New house means new neighborhood. New neighborhood means new things. It’s not that far from the old neighborhood and the old things or any of the previous Gyeongju things (I, II, III, IV, V, VI, VII, VIII).
I’ve passed this smokestack before and forgotten it. I tried to take a picture of it once and gave up when it turned phooey. The images above aren’t even close to getting it right, but I really like the B & W hero image (top). I plan on taking more pictures of it as we go through the end of the year and into the winter. I think once the wet summer air finishes and things get drier and the skies cooler it’ll be more contrasty and I’ll get better shots.
It appears I can get my Apple products fixed nearby. Just the gadgets, not the computers. Our iPad may need this as the years wear on. Then there’s the laundry (right); it’s looks like they do blankets and towels, but those driers have me thinking bigger things and plotting a little.
As always with Gyeongju, there is a bulk of colors and patterns about. Sometimes I think all this was in Seoul and I was too busy to see it or I just didn’t notice. Then I think Seoul really didn’t have this much color. Some splotches here and there, some glam in this neighborhood or that one, but on the whole the city was/is rather drab.

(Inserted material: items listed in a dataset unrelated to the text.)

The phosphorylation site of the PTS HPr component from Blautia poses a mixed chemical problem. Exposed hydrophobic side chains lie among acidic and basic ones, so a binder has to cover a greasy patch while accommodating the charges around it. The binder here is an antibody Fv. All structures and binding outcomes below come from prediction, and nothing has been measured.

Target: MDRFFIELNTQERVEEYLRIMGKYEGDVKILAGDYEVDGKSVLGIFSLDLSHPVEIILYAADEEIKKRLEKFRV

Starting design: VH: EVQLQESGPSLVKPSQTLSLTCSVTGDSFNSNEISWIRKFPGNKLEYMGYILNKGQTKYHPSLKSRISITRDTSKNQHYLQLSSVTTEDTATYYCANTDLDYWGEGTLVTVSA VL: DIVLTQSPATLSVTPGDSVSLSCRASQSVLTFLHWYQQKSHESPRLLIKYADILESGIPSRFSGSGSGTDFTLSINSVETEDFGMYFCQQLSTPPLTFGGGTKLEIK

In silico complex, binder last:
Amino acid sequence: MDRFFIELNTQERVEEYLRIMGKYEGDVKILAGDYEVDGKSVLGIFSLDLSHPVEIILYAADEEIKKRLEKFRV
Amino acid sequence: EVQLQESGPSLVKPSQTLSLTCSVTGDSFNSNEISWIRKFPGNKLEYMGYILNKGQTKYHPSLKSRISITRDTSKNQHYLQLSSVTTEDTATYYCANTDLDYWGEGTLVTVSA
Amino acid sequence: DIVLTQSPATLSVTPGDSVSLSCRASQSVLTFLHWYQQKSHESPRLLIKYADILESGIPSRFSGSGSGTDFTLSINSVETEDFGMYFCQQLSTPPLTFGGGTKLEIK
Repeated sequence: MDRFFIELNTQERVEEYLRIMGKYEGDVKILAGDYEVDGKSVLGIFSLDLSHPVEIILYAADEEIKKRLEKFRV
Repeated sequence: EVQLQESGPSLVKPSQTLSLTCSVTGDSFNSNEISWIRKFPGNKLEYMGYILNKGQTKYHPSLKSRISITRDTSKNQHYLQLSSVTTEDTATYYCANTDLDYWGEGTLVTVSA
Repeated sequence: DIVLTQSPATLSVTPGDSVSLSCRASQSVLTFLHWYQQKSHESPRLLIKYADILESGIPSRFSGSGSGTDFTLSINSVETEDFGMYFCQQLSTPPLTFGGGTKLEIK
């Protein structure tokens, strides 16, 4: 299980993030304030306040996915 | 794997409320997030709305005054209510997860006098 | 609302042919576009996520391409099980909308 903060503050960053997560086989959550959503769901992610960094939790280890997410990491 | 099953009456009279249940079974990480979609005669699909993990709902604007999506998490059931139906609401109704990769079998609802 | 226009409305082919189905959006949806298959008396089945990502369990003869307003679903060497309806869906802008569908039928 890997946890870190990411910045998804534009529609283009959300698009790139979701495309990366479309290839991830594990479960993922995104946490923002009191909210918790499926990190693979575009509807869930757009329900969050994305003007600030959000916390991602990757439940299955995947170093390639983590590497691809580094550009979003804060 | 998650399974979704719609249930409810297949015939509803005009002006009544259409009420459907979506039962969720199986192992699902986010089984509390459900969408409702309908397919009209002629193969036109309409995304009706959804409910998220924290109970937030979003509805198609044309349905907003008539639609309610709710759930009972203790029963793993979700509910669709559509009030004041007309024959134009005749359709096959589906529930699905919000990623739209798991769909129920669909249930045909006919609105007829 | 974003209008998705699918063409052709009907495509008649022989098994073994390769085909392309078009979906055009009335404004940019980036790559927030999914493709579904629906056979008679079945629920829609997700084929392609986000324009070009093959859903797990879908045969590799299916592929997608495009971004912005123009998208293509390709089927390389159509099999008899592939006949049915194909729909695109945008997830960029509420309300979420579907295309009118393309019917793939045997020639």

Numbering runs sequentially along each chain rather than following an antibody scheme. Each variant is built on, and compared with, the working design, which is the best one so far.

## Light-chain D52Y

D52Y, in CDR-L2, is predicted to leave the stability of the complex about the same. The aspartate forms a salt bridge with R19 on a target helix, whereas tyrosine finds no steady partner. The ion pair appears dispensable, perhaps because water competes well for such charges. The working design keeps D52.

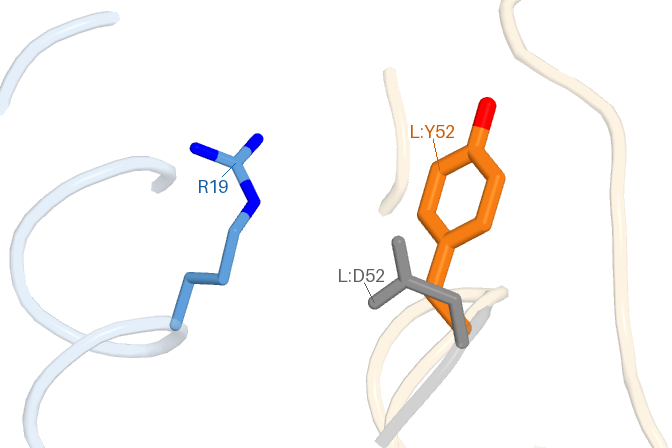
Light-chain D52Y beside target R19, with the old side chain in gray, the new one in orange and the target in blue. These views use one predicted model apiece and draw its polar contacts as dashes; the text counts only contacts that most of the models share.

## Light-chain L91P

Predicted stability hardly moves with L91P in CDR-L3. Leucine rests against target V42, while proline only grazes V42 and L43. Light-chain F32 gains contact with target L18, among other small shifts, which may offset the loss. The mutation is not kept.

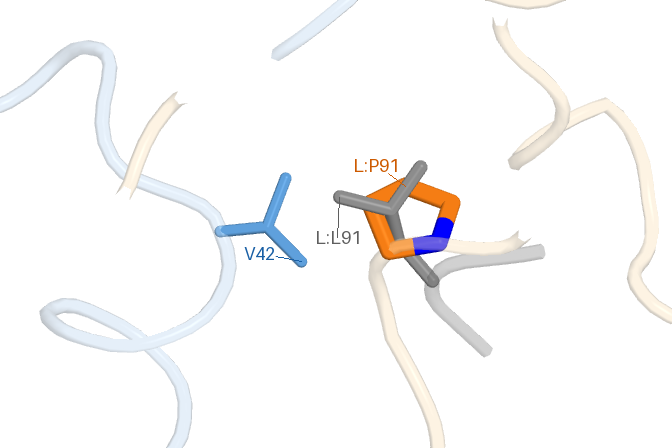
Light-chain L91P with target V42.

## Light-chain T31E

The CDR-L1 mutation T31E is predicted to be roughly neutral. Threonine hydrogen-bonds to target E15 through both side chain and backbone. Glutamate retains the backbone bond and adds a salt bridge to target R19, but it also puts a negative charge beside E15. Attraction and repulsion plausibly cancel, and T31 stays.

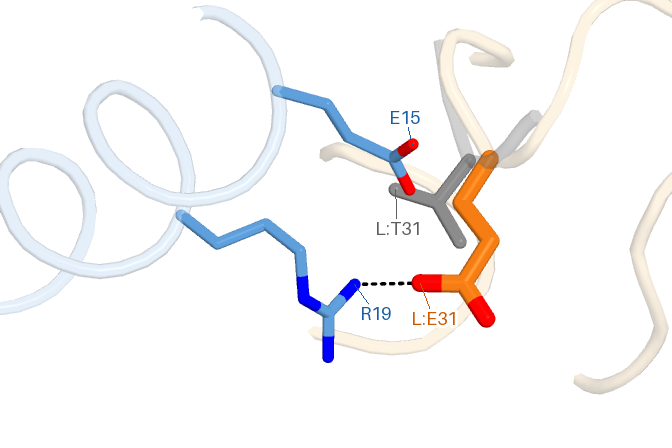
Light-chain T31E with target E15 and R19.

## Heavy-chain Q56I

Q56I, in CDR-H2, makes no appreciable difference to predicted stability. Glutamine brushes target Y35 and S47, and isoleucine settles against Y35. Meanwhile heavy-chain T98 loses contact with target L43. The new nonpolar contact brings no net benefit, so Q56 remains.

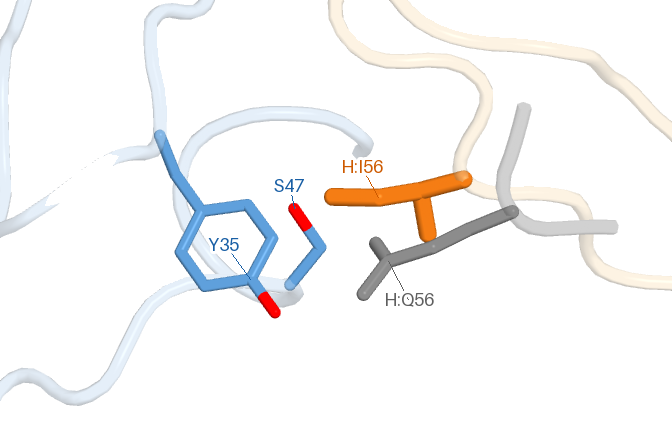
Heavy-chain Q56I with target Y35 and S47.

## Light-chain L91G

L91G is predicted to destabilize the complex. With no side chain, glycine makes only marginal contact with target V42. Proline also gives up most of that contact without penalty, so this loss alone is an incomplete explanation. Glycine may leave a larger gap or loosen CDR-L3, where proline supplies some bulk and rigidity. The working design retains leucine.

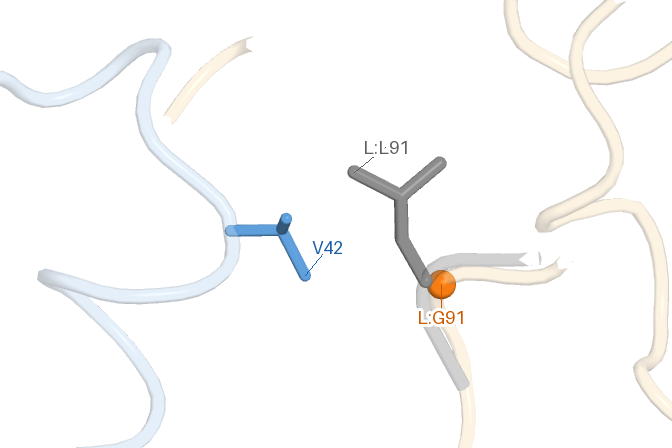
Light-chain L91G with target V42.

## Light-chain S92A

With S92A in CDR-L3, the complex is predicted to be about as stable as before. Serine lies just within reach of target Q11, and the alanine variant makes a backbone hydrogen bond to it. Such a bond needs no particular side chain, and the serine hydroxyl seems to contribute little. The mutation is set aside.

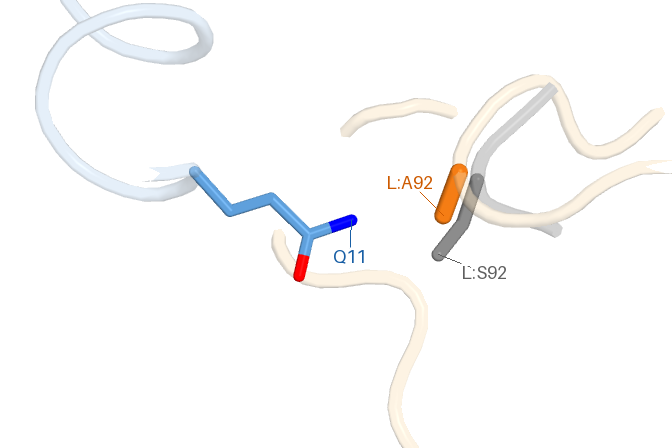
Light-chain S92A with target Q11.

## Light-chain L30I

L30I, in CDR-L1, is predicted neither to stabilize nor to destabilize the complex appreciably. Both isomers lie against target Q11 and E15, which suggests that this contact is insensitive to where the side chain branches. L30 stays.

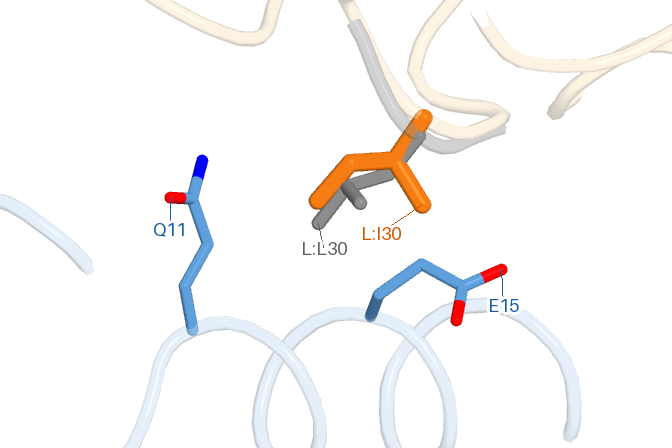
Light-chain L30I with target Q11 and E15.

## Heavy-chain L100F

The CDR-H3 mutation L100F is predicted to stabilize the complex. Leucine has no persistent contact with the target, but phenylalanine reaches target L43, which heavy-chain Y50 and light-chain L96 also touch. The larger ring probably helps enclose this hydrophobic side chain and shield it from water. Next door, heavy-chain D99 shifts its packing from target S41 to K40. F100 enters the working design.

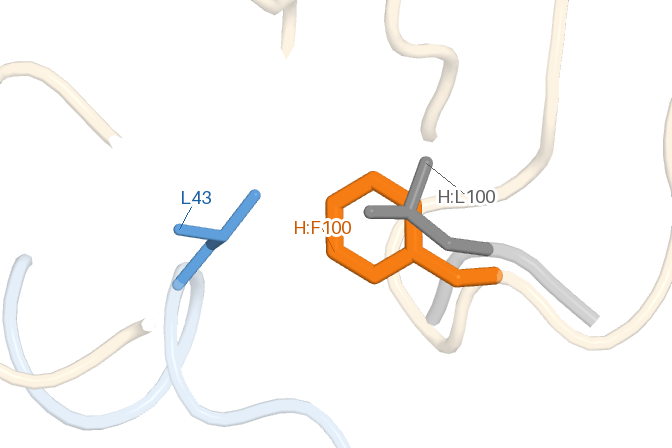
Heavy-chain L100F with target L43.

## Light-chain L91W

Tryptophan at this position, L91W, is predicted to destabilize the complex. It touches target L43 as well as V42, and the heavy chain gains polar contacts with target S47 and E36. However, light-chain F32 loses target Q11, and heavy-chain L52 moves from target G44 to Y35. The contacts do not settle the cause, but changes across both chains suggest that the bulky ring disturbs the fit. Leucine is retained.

It’s not Seoul’s fault that it has no pizazz, that it’s downscaled houses, some of which are upscaled and made to be more, still sit, positioned against the stacks and clusters of clutch upon clutch of people. No, Seoul missed something in its rush to become larger than life, a hub of Asia, as it were.
I would never go far, near the edge of tacky and say that Seoul has no soul, but, I do think Gyeongju has a bit more than Seoul could ever have hoped to have, in the past, the present, and likely the future as well.